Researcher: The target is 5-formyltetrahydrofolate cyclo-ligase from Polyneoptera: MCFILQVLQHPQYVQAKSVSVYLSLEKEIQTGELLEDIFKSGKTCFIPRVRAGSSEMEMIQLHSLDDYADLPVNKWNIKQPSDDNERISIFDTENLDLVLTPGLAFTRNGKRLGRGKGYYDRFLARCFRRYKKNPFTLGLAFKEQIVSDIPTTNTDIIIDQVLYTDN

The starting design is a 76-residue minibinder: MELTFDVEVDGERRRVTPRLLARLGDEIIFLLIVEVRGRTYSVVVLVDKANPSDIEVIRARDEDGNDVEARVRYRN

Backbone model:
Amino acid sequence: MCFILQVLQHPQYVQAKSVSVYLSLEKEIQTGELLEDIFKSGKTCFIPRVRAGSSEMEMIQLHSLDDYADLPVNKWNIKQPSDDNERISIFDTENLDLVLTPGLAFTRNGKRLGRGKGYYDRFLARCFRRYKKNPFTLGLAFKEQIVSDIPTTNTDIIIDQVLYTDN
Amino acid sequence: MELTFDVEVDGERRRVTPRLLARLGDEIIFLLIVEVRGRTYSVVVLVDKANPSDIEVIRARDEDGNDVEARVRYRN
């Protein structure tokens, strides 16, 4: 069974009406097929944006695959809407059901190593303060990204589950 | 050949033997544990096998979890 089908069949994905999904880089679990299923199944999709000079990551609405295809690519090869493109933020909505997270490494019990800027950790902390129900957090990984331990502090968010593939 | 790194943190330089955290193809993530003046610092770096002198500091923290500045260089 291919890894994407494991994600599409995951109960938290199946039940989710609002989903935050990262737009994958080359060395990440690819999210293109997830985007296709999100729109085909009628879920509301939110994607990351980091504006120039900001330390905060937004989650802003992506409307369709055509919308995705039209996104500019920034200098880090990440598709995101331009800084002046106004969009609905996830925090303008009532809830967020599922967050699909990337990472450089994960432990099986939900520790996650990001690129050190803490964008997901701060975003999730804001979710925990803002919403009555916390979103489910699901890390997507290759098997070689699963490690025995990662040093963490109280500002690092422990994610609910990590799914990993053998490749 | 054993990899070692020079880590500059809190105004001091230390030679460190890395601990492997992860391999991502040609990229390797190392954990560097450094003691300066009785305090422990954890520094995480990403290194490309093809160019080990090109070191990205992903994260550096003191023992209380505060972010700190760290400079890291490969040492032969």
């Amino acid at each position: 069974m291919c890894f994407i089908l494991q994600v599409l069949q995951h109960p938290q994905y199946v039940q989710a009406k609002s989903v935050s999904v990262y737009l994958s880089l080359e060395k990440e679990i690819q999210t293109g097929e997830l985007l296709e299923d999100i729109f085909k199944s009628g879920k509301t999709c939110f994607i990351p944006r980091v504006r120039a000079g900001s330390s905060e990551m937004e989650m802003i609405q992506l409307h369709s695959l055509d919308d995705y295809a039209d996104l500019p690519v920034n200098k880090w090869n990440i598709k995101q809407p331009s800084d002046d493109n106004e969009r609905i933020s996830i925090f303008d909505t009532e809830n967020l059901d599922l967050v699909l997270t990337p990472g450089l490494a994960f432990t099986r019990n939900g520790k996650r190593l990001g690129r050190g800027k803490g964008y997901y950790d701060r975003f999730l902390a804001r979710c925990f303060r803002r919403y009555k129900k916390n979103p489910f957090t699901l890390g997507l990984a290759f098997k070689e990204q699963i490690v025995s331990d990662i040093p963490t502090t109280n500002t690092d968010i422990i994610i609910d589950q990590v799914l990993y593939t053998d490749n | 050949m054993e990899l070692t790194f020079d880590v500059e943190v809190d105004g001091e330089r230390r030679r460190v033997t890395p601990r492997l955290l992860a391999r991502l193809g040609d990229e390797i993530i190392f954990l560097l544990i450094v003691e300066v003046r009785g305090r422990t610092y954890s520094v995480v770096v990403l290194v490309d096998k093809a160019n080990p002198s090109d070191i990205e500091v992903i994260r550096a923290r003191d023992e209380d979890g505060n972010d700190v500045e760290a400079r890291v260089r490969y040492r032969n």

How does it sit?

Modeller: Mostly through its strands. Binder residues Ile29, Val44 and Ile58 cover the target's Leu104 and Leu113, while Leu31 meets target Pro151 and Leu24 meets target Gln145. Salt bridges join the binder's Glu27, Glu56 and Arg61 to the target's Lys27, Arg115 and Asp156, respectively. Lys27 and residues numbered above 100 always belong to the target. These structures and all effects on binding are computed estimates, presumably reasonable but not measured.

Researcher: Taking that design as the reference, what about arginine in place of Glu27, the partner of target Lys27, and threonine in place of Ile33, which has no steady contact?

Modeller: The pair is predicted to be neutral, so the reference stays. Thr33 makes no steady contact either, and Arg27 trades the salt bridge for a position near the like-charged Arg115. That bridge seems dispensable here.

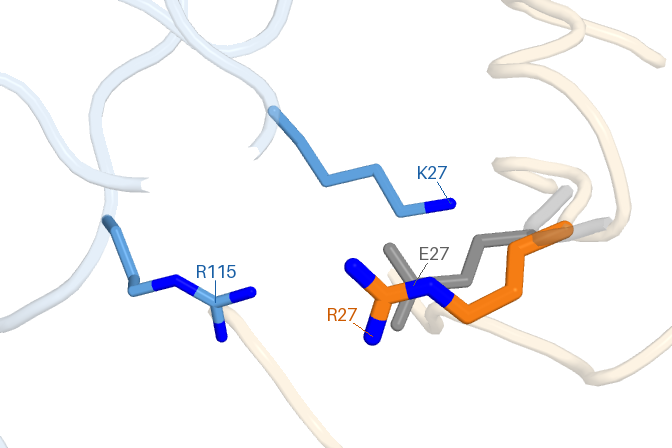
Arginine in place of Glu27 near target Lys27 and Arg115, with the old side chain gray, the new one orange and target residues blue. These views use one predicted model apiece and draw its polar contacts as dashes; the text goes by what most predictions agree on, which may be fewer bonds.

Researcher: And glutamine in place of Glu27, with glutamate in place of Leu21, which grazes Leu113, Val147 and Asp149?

--------------------

Action item: Only lines that contain "sequence" are needed, so copy each of them from the data.

Result below:
Amino acid sequence: MCFILQVLQHPQYVQAKSVSVYLSLEKEIQTGELLEDIFKSGKTCFIPRVRAGSSEMEMIQLHSLDDYADLPVNKWNIKQPSDDNERISIFDTENLDLVLTPGLAFTRNGKRLGRGKGYYDRFLARCFRRYKKNPFTLGLAFKEQIVSDIPTTNTDIIIDQVLYTDN
Amino acid sequence: MELTFDVEVDGERRRVTPRLLARLGDEIIFLLIVEVRGRTYSVVVLVDKANPSDIEVIRARDEDGNDVEARVRYRN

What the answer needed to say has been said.